What we’re bringing to the table
As part of this new chapter, we’re also merging two of my ventures — The Science Marketer and Biotech Snap — into the BIOCOM portfolio.
Launched in 2023, The Science Marketer began as my personal newsletter and blog about science communication and marketing. Over time, it grew into a small but vibrant community of professionals who care about how science is communicated to the world. It’s both a publication and my own one-man consultancy, helping life-science companies find their voice.
Then, in 2025, I launched Biotech Snap, a daily biotech news briefing built for how people actually consume content today. Short, sharp, and useful. The idea was to help biotech professionals stay informed in five minutes or less, without information overload.
Both projects will now become part of BIOCOM’s media family. My consulting activities will also merge with the existing corporate communication services of BIOCOM and bring even more value to our clients.
That might sound like a small change, but strategically, it’s huge. It means BIOCOM will no longer be just a traditional publisher, it will be a multi-platform media group, blending long-form journalism, daily briefings, and practical insights for marketers and communicators.
In other words, we’re connecting the dots between biotech reporting, industry intelligence, and communication strategy.
The mission that drives us
At the heart of this move is a belief I’ve held for years: good journalism helps industries progress.
When reporting is rigorous, it fosters accountability. When storytelling is compelling, it builds understanding. And when information flows freely, innovation accelerates.
Biotech, perhaps more than any other field, needs this kind of journalism. It’s an industry built on trust between scientists, investors, regulators, and the public. Without clear, independent voices explaining what’s happening and why it matters, that trust can erode.
Our mission is to ensure that doesn’t happen.
We want BIOCOM to be the place where Europe’s biotech stories are told with depth, clarity, and context, and where new voices can emerge. Whether it’s a breakthrough from a university spin-off in Denmark, a new manufacturing hub in Austria, or a bold policy initiative in Brussels, these stories deserve to be heard.
Where we go from here
So, what happens next?
In the short term, nothing dramatic, and that’s intentional. All of BIOCOM’s existing publications will continue as usual in the short term, with the same editorial teams and production schedules. We want to ensure continuity and stability.
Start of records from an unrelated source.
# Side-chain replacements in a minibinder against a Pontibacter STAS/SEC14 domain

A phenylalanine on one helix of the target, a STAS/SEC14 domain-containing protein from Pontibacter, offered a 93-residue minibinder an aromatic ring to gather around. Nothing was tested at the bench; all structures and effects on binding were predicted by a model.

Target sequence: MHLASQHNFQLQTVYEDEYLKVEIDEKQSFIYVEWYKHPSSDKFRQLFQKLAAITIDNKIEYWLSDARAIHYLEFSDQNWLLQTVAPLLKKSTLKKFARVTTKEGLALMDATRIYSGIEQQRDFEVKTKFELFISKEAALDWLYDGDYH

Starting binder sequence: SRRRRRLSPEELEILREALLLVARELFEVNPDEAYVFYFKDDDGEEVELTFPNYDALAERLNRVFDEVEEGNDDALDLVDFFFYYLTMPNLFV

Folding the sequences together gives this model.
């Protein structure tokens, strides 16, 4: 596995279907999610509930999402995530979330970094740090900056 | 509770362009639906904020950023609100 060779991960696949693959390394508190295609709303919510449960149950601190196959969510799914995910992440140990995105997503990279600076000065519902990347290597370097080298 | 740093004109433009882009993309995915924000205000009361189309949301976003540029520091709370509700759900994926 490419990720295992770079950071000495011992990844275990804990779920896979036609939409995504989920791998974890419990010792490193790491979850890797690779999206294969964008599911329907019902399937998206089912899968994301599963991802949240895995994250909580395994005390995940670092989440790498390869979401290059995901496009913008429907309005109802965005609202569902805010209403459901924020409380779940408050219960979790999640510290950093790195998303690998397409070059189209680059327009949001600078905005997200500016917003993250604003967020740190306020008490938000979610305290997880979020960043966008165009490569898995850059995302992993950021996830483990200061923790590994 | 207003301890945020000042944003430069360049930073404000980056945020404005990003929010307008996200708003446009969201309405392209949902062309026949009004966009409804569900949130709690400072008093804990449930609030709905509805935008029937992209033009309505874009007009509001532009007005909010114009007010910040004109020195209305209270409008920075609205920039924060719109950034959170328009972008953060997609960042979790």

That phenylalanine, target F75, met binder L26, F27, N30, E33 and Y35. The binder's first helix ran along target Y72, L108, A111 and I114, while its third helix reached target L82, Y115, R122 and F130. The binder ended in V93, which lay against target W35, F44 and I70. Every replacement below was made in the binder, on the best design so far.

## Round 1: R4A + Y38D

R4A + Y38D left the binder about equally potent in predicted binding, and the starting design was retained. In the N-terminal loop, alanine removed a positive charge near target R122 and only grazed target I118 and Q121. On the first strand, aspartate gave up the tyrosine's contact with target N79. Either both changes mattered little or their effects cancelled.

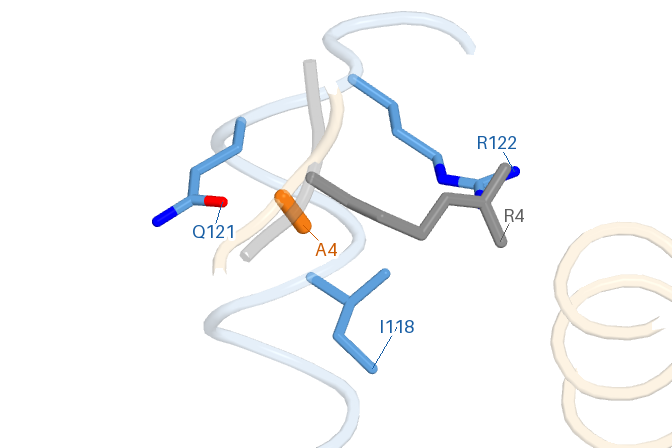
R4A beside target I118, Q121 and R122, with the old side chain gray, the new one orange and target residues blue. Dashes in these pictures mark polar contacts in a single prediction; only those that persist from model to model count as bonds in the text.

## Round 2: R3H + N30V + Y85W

Behind the scenes, though, we’ll start working on digital upgrades, modernized design, and new editorial collaborations across Europe.
We’re also exploring ways to bring more interaction between the print and online worlds, for example, linking transkript’s German-language reporting to European Biotechnology Magazine’s international coverage, so readers can seamlessly move between the two.
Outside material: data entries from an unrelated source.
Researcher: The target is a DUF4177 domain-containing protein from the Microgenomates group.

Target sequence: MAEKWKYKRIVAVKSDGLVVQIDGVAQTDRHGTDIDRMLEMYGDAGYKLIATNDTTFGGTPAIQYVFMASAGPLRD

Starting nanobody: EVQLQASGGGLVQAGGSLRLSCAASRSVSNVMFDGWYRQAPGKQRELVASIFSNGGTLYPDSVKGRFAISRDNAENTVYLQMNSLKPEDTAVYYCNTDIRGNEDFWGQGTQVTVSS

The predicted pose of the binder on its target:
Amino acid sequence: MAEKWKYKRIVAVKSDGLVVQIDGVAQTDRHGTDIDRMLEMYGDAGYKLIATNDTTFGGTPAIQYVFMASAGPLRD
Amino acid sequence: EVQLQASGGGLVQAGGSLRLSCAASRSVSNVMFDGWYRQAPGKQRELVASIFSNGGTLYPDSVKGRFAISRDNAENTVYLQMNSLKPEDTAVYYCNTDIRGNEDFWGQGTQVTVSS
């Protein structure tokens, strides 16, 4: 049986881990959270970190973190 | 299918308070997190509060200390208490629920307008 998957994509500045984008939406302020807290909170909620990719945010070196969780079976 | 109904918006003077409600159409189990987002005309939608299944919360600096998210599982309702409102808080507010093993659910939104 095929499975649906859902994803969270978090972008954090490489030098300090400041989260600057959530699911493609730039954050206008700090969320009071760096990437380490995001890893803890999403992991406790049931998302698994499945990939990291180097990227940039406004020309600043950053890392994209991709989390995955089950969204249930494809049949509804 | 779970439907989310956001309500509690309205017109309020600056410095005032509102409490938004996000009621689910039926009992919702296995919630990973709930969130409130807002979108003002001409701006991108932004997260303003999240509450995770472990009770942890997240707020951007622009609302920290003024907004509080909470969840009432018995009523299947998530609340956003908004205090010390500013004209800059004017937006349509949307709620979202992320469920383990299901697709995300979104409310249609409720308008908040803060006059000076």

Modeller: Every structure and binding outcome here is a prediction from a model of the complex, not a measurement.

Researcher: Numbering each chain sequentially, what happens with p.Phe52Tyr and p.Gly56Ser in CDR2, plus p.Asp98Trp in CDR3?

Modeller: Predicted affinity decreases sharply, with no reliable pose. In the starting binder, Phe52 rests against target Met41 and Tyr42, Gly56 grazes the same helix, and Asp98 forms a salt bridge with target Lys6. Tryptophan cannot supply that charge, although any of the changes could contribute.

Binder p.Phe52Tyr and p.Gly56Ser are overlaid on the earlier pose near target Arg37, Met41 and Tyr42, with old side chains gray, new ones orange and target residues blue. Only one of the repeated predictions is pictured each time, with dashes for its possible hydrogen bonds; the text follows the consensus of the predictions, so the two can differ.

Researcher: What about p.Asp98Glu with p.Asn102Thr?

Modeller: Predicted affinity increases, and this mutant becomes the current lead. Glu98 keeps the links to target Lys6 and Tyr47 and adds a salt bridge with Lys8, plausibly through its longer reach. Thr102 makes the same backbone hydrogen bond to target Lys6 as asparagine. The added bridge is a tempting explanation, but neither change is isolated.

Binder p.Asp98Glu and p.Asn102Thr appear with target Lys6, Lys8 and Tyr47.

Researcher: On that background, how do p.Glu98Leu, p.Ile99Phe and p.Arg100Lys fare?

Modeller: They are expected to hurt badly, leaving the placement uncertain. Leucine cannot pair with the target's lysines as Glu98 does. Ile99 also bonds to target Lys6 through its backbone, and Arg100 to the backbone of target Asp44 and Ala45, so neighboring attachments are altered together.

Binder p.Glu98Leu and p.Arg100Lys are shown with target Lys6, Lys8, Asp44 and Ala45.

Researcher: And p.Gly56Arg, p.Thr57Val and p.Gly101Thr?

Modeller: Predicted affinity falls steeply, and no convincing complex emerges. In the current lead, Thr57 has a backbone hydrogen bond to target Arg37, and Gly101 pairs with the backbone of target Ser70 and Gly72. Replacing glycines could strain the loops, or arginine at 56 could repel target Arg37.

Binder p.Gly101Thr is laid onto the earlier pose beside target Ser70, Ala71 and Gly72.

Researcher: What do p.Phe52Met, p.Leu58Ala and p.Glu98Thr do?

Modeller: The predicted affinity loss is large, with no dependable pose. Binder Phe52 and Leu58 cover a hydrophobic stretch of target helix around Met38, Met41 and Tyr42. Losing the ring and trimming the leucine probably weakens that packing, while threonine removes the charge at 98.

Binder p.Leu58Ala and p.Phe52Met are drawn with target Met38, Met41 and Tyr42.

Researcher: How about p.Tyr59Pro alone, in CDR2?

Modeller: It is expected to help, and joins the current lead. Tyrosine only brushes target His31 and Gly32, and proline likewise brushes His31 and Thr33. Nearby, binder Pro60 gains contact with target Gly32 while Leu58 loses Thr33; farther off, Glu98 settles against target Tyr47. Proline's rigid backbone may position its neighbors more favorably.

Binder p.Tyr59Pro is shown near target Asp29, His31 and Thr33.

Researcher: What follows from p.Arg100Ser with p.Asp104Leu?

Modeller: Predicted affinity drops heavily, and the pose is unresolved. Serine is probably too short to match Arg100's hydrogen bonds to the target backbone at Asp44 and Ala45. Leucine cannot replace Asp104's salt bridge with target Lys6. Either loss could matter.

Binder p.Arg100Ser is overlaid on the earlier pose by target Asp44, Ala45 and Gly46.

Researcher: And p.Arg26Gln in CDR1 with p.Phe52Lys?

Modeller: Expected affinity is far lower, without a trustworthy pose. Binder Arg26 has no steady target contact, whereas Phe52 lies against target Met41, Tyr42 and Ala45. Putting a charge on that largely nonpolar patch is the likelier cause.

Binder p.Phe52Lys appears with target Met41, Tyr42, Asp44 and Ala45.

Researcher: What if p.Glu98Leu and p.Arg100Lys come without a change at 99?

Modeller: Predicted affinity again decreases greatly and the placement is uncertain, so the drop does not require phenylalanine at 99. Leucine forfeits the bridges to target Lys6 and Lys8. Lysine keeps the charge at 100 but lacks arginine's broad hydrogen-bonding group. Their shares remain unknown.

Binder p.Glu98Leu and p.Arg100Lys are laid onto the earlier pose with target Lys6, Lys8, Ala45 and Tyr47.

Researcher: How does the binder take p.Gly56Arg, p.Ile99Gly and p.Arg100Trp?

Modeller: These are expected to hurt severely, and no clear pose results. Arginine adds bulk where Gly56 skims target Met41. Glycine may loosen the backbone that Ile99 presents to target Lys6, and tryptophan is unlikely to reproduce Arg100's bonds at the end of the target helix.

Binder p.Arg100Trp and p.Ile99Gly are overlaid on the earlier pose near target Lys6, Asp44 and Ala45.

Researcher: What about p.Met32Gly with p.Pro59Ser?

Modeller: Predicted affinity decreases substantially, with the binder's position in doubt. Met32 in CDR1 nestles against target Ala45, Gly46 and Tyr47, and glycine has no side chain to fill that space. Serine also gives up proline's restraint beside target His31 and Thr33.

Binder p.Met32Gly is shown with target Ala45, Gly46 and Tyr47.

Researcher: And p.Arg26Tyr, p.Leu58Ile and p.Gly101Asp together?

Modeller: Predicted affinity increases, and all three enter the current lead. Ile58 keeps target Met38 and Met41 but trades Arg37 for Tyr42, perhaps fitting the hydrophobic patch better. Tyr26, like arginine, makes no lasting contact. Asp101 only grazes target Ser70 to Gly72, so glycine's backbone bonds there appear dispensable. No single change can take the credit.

The first new developments under our leadership will be unveiled in early 2026, and we’re already brimming with ideas.
A personal note
On a personal level, this feels like the most meaningful professional step I’ve taken since founding Labiotech. It combines everything I care about: biotech, media, storytelling, and the belief that communication can accelerate progress.
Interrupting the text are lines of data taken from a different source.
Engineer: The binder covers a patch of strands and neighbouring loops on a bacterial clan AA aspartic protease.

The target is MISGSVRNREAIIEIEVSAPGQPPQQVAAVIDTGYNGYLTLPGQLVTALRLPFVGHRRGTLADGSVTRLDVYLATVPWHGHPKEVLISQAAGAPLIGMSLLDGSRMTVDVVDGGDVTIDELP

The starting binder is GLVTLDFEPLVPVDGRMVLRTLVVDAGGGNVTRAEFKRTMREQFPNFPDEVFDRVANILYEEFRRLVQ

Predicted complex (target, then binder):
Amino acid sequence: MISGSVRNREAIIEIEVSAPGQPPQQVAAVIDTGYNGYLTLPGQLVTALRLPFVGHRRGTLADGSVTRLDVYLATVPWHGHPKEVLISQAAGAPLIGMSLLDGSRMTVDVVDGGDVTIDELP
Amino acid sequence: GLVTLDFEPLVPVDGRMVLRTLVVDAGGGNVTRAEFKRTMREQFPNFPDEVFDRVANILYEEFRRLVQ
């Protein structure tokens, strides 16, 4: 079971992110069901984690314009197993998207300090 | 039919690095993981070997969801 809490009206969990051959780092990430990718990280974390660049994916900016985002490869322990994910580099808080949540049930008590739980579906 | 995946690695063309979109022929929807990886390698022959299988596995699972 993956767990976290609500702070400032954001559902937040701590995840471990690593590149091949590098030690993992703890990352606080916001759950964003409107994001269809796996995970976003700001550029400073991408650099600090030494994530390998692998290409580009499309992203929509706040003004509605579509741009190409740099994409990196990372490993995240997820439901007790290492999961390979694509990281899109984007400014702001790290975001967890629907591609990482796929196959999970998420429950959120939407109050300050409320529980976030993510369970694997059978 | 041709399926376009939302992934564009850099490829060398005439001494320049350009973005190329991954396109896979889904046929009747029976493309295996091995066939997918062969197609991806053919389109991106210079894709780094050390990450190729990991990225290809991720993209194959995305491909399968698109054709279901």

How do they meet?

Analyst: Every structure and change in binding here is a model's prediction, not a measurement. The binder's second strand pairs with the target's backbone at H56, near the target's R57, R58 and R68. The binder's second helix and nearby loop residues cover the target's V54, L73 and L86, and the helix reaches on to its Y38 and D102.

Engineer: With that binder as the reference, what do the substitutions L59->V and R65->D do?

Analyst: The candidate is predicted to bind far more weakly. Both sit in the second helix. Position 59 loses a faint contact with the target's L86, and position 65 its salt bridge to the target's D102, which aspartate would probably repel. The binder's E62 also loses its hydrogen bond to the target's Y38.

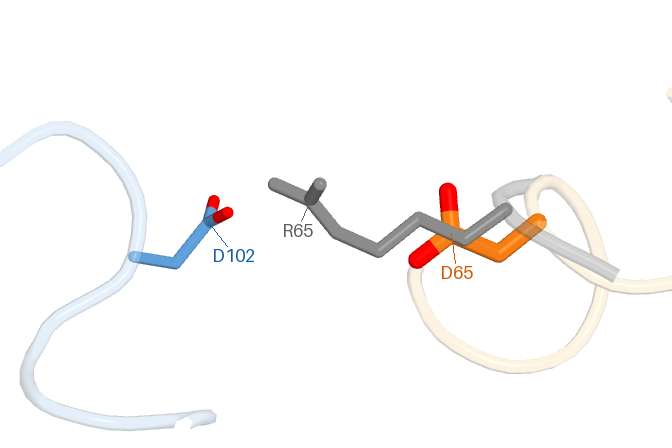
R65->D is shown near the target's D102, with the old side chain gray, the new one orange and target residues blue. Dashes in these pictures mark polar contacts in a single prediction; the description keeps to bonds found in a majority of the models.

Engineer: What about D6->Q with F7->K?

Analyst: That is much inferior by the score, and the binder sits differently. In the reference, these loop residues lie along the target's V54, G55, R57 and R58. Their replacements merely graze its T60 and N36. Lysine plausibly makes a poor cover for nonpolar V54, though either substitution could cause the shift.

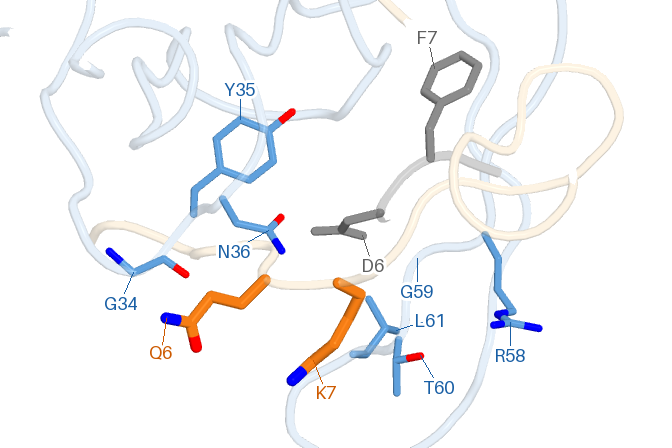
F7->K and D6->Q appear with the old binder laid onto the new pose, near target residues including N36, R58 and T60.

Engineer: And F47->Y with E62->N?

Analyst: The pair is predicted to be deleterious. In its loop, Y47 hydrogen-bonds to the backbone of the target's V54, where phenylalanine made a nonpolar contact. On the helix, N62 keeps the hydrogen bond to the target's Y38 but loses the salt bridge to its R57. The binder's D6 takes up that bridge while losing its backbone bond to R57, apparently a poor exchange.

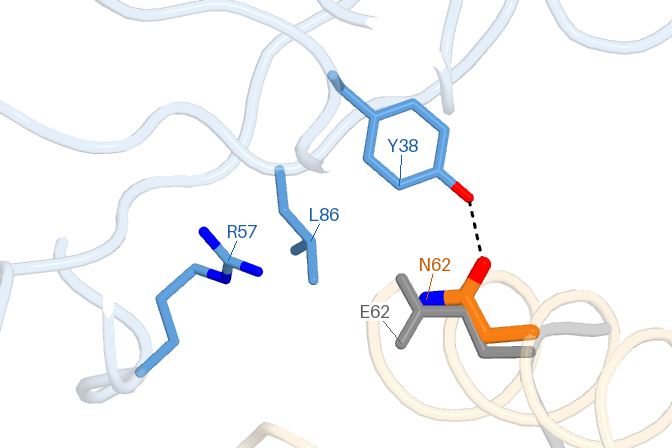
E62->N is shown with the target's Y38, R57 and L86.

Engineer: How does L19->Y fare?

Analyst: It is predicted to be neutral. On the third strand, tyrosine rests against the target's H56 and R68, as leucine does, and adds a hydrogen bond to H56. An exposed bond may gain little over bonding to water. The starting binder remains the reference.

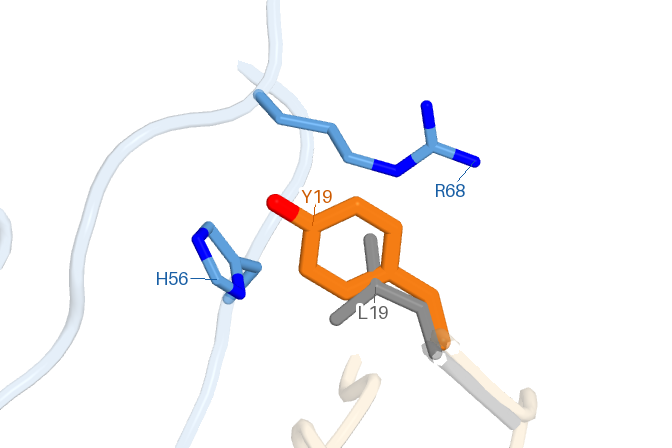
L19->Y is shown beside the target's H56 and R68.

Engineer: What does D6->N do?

I also see this as a way to give back to the ecosystem that shaped my career. So many of the opportunities I’ve had — from running Labiotech to launching The Science Marketer and Biotech Snap — came from the vibrant biotech community in Europe. Taking responsibility for one of its oldest media companies feels like a full-circle moment.
If you’ve followed my journey so far through Labiotech, The Science Marketer, or Biotech Snap, thank you. Your support and feedback are what keep me writing and building.